Não controlei minhas lágrimas, muito menos minha vontade de vê-la. Paguei ao meu funcionário para que me levasse até a cidade. Eu precisava ver Marrie, nem que fosse de longe.

Fomos de carroça e demorou mais de três horas até que chegássemos ao centro da cidade. Fora uma viagem exaustiva, com Sol forte, mas nada que me fizesse desistir de ver a minha mulher mais uma vez.

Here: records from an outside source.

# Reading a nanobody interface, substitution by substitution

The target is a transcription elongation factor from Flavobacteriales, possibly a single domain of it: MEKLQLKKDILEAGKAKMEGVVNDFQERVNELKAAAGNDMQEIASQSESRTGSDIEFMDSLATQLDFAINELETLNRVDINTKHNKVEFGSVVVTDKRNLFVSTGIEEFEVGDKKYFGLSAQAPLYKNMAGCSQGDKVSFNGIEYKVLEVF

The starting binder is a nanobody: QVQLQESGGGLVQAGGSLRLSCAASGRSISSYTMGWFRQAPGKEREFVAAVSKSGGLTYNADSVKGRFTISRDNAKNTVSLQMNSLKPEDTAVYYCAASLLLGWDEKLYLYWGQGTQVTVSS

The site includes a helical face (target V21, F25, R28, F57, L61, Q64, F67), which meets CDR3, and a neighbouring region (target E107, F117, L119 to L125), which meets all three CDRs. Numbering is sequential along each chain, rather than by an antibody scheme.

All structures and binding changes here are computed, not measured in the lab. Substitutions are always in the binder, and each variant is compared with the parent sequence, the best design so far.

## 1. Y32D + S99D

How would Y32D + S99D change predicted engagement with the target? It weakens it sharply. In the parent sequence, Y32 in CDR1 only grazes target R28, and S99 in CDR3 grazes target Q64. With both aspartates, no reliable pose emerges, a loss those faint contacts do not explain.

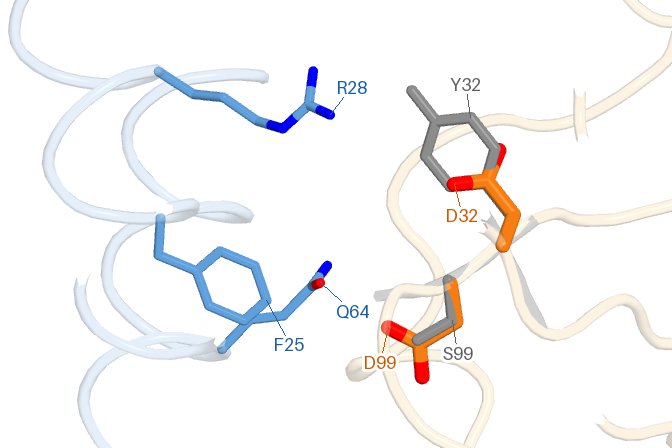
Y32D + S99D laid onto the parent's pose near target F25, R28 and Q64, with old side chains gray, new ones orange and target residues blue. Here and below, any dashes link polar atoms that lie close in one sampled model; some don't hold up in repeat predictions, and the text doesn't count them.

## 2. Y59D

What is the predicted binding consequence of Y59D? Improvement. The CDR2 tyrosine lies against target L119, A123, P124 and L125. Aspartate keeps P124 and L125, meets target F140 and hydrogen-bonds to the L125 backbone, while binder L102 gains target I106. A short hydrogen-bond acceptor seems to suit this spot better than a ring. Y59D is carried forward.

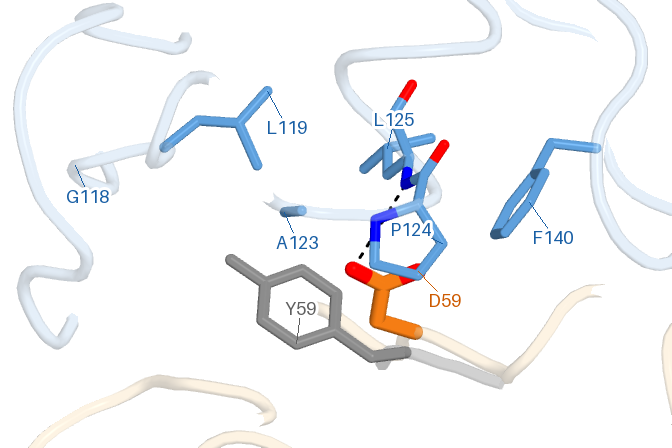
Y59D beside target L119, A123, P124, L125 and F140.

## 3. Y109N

Mesmo que alguém me visse, estava irreconhecível. Cabelos grandes, a barba completamente desleixada, um chapéu na cabeça e chinelos de dedo nos pés e sentado em uma carroça, jamais alguém me chamaria de “Doutor-Anjo”. E fora desta maneira que me aproximara da Cafeteria que agora era de Marrie.

A foto do jornal representara muito bem como esta o lugar: esplendoroso. Com certeza o dom da vida de Marrie, além de fazer os outros felizes, era o empreendedorismo. O lugar estava lotado. Pessoas rindo, conversando e se movendo por toda a calçada. Senti uma pontada no peito. Era meu coração me mostrando que ainda não perdoara por não ter dito “não” naquele dia.

Após alguns minutos sentado na carroça, estrategicamente posicionada um pouco distante da cafeteria, vi Marrie saindo da cafeteria com uma bandeja repleta de doces nas mãos. Havia algumas crianças na porta, com certeza já a sua espera. Todos pularam de alegria, enquanto pegavam os doces e saíam correndo pela calçada.

Deu-me uma enorme vontade de correr para os seus braços, ajoelhar no chão e pedir desculpas, dizer que precisávamos ficar juntos novamente. Mas quando pensei em sair da carroça, meu funcionário me segurou com as mãos.

E de repente um homem se aproximara de Marrie. Trazia consigo um buquê de flores, com várias rosas e algum outro tipo de flor que não sabia definir. Marrie sorrira para ele com afeto e pegara as flores com carinho.

Assustado com a cena, peguei os óculos que se encontravam pendurados em minha camisa e os coloquei no rosto para enxergar melhor Marrie. Havia um anel de noivado em sua mão.